Камера смертников (Веденеев) - страница 170

– Где он листовку взял, не говорил? – насторожился Слобода.

– Они там на каждом углу налеплены, – глаза у Таньки закрывались от усталости, и она едва ворочала языком. – Завтрева он сам сюда придет.

– Кто?

– Дядька Андрей. Я ему дорогу обсказала. Обещал быть.

– Уходить мне надо, – поднялся Семен. – Нельзя ему было говорить, где я.

– Куда же ты? – встала в дверях хозяйка. – Темно уже.

– В лес, там пережду. Если немцы появятся, говорите, что ничего не знаете, а если он один придет, Колька за мной сбегает, – надевая пальто, ответил Слобода. – Так надежнее. А бумагу, что я дал, заройте.

– Я все не так сделала? – открыла глаза Танька.

– Ничего, – попытался успокоить ее Семен. – Будем надеяться, обойдется. Опыта у нас с тобой нету, а осторожность мы должны соблюдать. Время сейчас такое. Никому довериться до конца просто нельзя.

Колька вызвался проводить Слободу, чтобы знать, где потом искать. Вместе вышли на задворки, пробрались овражком к опушке, углубились в лес.

После тепла избы в лесу казалось страшно холодно от пронизывающего ветра. Да еще не оставляли мрачные мысли, от которых пробирал озноб, – а ну как девчонка хозяйки пришла не туда, или попала совсем не к тем людям? Мало ли что могло произойти на явке подпольщиков, пока Сушков сидел в камере смертников? Хотелось бы, конечно, верить в лучшее, но кто может точно знать заранее, как все повернется? Страшно оставлять приютивших тебя людей одних в ожидании возможной беды, однако самое правильное, что он сейчас может сделать – уйти в лес, чтобы не подвергать их еще большей опасности, поскольку защитить он все равно не способен.

Мальчик показал ему кучу валежника, под которой оказалось подобие сухой берлоги, закрытой почти со всех сторон сучьями. Наломав еловых лап, они застелили ими берлогу, и Семен залез в нее. Колька завалил его сверху хворостом и ушел, пообещав обязательно наведаться завтра и принести хлеба.

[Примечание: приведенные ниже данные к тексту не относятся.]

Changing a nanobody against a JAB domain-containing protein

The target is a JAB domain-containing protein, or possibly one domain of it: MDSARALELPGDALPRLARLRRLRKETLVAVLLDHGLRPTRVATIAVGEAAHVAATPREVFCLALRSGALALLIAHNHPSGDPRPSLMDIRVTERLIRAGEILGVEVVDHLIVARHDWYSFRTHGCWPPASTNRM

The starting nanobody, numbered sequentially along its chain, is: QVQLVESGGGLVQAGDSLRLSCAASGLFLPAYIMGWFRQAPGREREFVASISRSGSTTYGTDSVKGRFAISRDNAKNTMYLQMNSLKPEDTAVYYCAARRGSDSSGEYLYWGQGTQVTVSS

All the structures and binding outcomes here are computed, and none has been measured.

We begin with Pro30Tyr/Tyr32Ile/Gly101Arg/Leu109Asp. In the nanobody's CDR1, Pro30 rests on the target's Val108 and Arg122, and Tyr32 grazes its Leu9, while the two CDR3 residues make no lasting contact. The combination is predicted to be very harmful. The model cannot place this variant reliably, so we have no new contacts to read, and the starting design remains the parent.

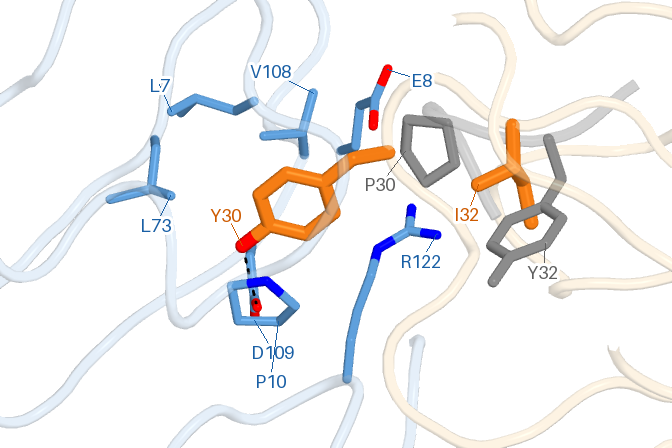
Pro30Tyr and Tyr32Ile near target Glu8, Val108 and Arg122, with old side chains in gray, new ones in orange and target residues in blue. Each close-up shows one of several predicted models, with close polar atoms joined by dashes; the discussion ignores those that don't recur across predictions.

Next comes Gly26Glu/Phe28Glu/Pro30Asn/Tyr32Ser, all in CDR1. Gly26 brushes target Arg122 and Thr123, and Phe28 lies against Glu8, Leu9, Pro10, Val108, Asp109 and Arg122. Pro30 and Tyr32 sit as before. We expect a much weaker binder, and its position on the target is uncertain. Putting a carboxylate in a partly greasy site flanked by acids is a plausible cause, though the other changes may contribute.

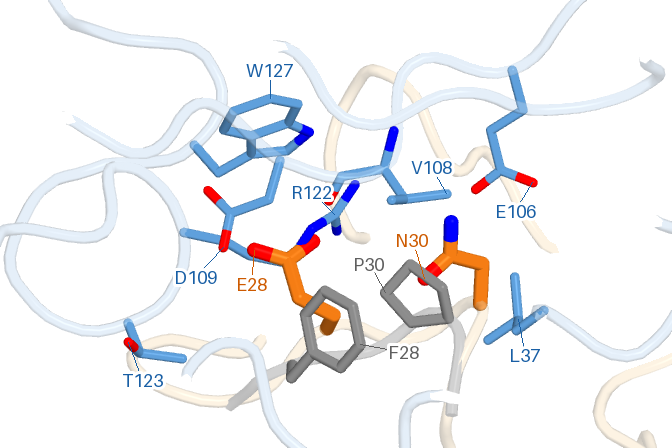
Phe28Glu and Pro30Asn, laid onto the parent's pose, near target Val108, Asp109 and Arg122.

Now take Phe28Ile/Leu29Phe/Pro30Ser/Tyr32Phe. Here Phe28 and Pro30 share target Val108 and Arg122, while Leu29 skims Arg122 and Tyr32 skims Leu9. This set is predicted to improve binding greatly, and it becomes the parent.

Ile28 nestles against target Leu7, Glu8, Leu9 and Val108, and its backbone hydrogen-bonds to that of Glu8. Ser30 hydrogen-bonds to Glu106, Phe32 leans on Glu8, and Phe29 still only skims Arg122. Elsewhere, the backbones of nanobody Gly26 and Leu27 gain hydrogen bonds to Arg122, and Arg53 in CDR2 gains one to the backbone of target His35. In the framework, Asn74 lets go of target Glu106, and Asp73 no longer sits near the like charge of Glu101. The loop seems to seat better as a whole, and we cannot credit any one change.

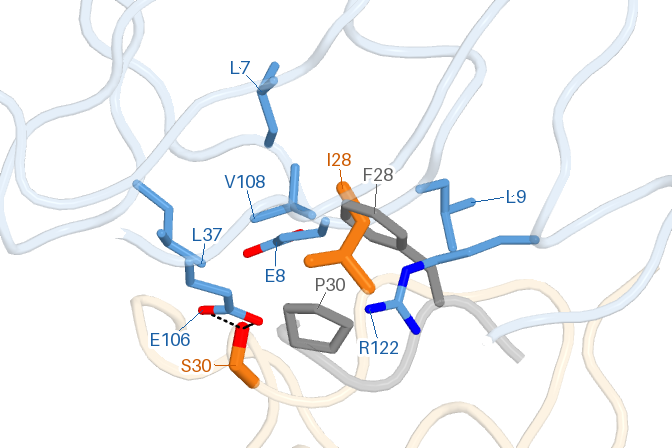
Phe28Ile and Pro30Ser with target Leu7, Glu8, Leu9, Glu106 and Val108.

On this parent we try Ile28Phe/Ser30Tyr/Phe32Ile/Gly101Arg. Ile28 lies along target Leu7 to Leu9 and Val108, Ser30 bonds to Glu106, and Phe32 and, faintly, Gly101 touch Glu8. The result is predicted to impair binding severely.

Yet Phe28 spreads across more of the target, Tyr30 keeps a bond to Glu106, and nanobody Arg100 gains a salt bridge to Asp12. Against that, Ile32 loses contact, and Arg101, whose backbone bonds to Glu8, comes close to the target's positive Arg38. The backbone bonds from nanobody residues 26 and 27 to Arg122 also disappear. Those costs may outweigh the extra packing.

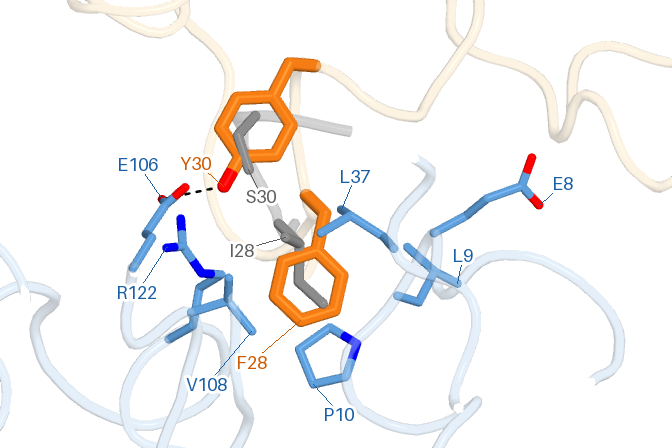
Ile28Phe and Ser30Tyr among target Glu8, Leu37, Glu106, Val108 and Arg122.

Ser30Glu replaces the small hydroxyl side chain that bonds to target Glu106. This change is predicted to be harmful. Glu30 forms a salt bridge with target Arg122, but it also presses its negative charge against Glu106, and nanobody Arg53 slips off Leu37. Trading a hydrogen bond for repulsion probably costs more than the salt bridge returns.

Съежившись на еловых лапах и спрятав лицо в поднятый воротник пальто, пограничник долго не мог успокоиться – идти ли завтра обратно в деревню, если прибежит Колька и скажет, что объявился Андрей? Как говорить с ним, если тот и правда придет? Казавшееся раньше таким простым – только попади на явку, – теперь предстало в совершенно ином свете, тревожило, да что тревожило, просто пугало, заставляя сжиматься от страха сердце. Наверное, надо было как следует все заранее несколько раз продумать, прежде чем сразу же поддаваться на показавшееся самым легким выходом предложение хозяйки отправить в город дочку. Поторопился ты, Семен, ох, поторопился!